* **WHAT YOU WILL DO**
From the material that follows, count the lines with the word "MMKLKLKLLSALLALVIGEAHAENVVVIGHAGLSKLNANTVQRIFTGKIIEIDGMHVTAVNHKAGALRDRFLQHYLNQKDDKYTAYWTVRRFIGKGIPPKELSSAAEVINFVQTTPGAIGYIDENELKPDLNVVSR" in them. Reply with the number only.
===============
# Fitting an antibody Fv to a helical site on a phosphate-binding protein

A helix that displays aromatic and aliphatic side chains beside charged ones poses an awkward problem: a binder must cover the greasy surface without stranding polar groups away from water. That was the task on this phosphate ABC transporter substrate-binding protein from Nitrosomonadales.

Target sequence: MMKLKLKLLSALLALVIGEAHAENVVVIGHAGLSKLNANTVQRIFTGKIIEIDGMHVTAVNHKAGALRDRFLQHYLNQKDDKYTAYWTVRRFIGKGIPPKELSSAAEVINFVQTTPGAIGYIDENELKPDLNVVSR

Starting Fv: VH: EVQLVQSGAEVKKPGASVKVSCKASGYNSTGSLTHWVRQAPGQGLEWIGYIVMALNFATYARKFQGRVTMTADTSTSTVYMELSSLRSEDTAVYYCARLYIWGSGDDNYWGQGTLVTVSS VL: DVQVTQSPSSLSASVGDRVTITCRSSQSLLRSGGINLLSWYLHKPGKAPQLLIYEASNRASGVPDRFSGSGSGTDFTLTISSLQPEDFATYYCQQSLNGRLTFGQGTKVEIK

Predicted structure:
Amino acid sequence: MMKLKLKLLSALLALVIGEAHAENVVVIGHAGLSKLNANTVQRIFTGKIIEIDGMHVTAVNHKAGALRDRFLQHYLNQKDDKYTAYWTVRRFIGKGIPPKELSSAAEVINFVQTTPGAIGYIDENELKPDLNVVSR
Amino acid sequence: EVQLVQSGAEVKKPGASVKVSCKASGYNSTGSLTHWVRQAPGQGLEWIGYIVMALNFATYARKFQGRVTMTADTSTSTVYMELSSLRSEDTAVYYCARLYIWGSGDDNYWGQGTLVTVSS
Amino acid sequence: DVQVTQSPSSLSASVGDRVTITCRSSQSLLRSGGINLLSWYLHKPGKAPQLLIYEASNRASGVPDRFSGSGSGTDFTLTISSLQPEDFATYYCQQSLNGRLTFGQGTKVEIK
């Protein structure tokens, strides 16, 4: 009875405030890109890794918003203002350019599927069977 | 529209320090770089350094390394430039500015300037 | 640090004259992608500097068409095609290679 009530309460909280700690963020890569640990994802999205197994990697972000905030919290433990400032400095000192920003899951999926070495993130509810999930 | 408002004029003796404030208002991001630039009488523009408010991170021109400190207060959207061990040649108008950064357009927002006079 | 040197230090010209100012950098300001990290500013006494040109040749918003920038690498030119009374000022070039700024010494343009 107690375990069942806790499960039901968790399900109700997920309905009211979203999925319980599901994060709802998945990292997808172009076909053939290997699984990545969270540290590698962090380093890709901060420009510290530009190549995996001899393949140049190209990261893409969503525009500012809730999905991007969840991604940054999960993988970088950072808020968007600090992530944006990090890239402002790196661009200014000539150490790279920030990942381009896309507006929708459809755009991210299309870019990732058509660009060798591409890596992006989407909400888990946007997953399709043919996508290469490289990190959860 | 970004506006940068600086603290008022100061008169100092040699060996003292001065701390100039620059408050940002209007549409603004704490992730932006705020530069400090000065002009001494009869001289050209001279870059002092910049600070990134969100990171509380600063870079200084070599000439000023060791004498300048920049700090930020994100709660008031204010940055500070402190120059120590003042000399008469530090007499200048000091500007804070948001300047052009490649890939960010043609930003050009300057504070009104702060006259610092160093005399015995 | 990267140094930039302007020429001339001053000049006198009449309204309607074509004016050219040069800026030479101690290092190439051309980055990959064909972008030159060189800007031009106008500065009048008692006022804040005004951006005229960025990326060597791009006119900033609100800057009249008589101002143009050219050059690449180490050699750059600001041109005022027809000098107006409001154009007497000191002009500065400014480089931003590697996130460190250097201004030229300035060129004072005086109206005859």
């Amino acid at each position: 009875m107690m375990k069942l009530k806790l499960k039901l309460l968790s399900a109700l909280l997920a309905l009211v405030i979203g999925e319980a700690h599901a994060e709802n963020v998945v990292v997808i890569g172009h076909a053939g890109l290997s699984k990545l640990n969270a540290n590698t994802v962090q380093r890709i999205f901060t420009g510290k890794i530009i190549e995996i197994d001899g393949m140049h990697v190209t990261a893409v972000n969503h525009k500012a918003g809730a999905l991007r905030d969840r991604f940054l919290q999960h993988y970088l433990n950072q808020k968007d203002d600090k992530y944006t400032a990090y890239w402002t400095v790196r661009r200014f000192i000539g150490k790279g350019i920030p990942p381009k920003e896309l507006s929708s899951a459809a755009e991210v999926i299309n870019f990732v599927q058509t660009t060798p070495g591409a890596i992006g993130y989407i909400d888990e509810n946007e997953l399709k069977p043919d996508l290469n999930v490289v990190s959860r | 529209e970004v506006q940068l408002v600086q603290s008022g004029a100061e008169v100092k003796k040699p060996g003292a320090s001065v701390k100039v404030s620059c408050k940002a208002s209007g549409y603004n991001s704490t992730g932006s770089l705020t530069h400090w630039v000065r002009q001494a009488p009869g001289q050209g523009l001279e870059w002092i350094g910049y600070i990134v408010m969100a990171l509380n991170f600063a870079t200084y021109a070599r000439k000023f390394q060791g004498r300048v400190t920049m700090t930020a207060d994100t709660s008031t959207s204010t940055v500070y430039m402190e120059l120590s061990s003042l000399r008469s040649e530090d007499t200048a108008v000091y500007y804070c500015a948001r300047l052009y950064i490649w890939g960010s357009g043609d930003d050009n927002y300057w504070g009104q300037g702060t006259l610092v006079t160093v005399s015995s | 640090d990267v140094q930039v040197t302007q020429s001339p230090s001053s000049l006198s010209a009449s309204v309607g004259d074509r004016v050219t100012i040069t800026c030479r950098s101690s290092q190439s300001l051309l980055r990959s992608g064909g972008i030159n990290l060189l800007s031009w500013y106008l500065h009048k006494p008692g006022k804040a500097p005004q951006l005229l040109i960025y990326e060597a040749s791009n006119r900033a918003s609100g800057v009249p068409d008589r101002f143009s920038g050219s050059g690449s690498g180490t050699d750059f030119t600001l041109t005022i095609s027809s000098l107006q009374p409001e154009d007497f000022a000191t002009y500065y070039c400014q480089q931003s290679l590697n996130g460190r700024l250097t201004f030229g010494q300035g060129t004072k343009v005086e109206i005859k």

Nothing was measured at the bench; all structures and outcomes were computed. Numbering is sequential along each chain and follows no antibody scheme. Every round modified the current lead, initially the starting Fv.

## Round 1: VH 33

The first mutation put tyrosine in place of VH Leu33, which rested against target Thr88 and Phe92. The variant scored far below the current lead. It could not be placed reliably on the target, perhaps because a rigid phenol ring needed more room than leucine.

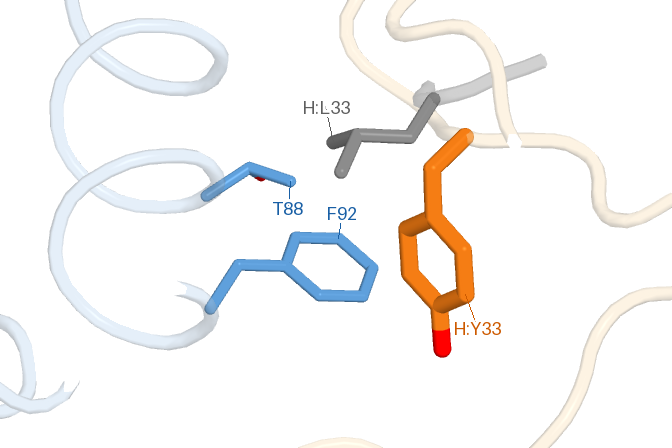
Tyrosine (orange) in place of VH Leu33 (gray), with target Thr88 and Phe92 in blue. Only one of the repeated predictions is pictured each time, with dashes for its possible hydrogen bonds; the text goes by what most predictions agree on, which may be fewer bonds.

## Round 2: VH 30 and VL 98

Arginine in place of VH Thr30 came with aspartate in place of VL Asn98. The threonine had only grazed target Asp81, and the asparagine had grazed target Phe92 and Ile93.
===============
* **SOLUTION FOR THIS TASK**
2